Wie sieht es heute aus?
Die wahre Gefahr verbirgt sich heute in den Krawattenträgern, den Saubermännern und denjenigen, die auf dem Bildschirm von “Moral” sprechen.
Es ist eine Ironie des Schicksals, dass einige derjenigen, die jeden Tag Gerichtsfälle schildern, die versuchen, die Anatomie des Verbrechens zu lösen, die die Gesellschaft über “Ehre” und “Tugend” belehren, dieselbe Unmoral begehen. Diejenigen, die das Böse, über das sie berichten, in ihren eigenen Räumen, in ihren eigenen Nachrichten, gegenüber ihren eigenen Kollegen begehen...
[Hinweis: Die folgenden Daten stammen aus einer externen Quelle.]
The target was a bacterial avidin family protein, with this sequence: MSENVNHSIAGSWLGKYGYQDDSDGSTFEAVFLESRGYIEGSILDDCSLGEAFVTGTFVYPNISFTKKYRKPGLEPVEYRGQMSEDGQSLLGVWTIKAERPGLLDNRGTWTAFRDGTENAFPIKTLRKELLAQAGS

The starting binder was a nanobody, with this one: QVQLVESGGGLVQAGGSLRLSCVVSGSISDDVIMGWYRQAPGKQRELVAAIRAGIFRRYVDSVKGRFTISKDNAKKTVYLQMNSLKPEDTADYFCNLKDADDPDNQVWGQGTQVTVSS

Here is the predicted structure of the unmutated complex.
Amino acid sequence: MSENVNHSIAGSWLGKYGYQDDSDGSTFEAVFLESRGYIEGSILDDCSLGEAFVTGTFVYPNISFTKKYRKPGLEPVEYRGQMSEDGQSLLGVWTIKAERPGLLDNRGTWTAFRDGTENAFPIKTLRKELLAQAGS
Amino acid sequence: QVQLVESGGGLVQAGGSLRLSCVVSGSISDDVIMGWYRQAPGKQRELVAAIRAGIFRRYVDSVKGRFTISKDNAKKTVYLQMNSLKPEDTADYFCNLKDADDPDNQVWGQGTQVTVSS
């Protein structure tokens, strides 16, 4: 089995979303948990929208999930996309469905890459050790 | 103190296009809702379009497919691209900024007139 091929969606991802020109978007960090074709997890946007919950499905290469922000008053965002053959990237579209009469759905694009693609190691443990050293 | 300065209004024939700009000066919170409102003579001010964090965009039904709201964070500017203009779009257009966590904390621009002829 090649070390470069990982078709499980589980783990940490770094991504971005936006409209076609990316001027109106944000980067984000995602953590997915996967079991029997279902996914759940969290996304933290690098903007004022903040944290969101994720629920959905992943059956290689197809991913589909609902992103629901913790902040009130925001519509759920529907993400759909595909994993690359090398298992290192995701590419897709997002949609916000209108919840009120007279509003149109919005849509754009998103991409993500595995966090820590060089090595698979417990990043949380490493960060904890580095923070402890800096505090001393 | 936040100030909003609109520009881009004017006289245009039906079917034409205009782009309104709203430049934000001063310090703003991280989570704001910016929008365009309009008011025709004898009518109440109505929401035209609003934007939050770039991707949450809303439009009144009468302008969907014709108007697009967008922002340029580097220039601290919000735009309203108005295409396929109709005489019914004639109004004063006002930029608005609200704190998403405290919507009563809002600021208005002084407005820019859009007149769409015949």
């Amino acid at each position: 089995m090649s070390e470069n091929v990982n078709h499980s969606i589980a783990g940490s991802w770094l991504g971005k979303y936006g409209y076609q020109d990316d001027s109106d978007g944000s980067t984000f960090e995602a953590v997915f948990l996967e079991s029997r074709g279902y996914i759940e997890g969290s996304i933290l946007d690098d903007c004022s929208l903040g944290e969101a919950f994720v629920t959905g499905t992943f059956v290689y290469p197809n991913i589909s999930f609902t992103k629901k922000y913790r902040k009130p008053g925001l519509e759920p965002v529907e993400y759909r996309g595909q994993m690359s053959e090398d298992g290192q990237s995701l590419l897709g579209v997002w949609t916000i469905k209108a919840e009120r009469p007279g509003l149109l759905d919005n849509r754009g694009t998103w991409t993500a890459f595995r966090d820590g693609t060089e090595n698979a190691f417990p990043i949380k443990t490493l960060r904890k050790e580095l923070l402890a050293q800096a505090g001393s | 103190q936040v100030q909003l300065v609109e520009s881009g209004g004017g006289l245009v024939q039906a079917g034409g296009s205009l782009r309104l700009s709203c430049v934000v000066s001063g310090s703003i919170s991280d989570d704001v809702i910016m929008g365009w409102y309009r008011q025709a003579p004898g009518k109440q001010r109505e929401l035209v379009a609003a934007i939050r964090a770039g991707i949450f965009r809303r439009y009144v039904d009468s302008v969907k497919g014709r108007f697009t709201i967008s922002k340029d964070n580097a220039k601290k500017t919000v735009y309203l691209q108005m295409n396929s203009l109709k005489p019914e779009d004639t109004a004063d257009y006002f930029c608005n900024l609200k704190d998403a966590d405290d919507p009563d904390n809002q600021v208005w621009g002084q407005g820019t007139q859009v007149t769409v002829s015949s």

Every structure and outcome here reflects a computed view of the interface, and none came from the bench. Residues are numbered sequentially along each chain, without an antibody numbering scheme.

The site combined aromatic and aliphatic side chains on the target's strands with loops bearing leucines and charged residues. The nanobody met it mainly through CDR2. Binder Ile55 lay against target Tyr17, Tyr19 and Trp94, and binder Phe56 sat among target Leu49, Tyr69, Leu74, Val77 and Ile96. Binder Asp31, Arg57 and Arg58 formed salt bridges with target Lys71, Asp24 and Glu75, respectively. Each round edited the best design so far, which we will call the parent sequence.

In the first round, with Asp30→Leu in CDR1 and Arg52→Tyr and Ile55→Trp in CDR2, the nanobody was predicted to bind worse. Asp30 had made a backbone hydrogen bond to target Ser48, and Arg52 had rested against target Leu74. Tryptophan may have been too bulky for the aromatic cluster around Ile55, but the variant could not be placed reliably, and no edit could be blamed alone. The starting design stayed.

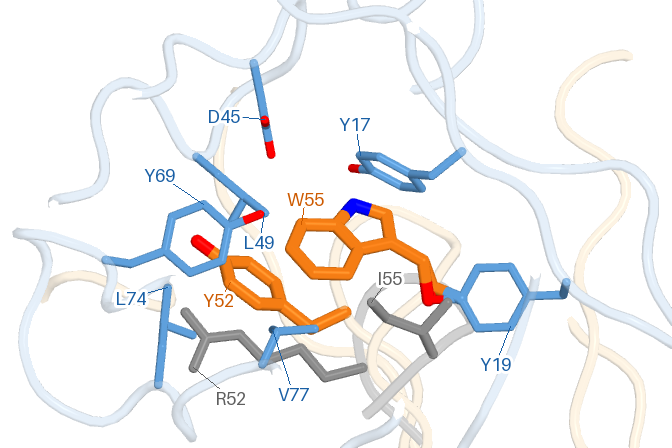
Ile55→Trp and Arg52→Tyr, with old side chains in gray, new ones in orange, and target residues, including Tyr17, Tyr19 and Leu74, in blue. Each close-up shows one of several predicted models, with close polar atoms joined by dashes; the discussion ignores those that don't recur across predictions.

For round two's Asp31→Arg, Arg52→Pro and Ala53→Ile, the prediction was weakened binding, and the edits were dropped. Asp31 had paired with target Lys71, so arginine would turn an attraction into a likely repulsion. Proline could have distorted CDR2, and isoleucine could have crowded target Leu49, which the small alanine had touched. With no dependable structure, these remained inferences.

Und das gilt nicht nur für die Presse.
Von Künstlern bis zu Akademikern, von Schriftstellern bis zu Lehrern, Menschen, die an der Spitze der Gesellschaft stehen, von denen erwartet wird, dass sie ein Beispiel für die Gesellschaft geben und sie sogar von Zeit zu Zeit anleiten...
Es stellt sich heraus, dass sich hinter diesen Rollen Masken verbergen.
Wenn diese Maske fällt, sehen wir, dass die schlimmsten Unmoralitäten manchmal gerade in den Räumen derjenigen stattfinden, die “Moralunterricht” geben.
Früher gab es eine Art von Bösewicht; heute kommen die meisten von ihnen aus den Reihen derjenigen mit unschuldigem Gesicht, die Vertrauen erwecken und von “Frauenrechten” sprechen. Denn das Böse wird nicht mehr versteckt, es wird nur noch erfunden.
Und die Frauen?
Sie erfahren bereits großen Schmerz, wenn sie belästigt werden; aber die wirkliche Verfolgung beginnt, wenn sie ihre Meinung sagen.
Denn in dieser Gesellschaft wird immer noch gelehrt, dass nicht der Belästiger sich schämen muss, sondern die Frau, die belästigt wird.
Sobald die Frau sagt: “Das ist mir passiert”, wird sie erneut beschuldigt:
“Schämst du dich nicht, das zu sagen?”
“Jetzt werden alle hören...”
“Wenn du es nicht gesagt hättest, wenn du geschwiegen hättest...”
Mit anderen Worten: Die Frau wird beschämt, weil sie belästigt wird und weil sie sagt, dass sie belästigt wurde.
Es sind die Frauen, die an den Rand gedrängt, zum Schweigen gebracht und stigmatisiert werden, wenn sie ihre Meinung sagen.
Und so wird sogar das Schreien kriminalisiert.
Schlimmer:
Wenn eine Frau den Mund aufmacht, zahlt die Frau die Strafe, nicht der Belästiger.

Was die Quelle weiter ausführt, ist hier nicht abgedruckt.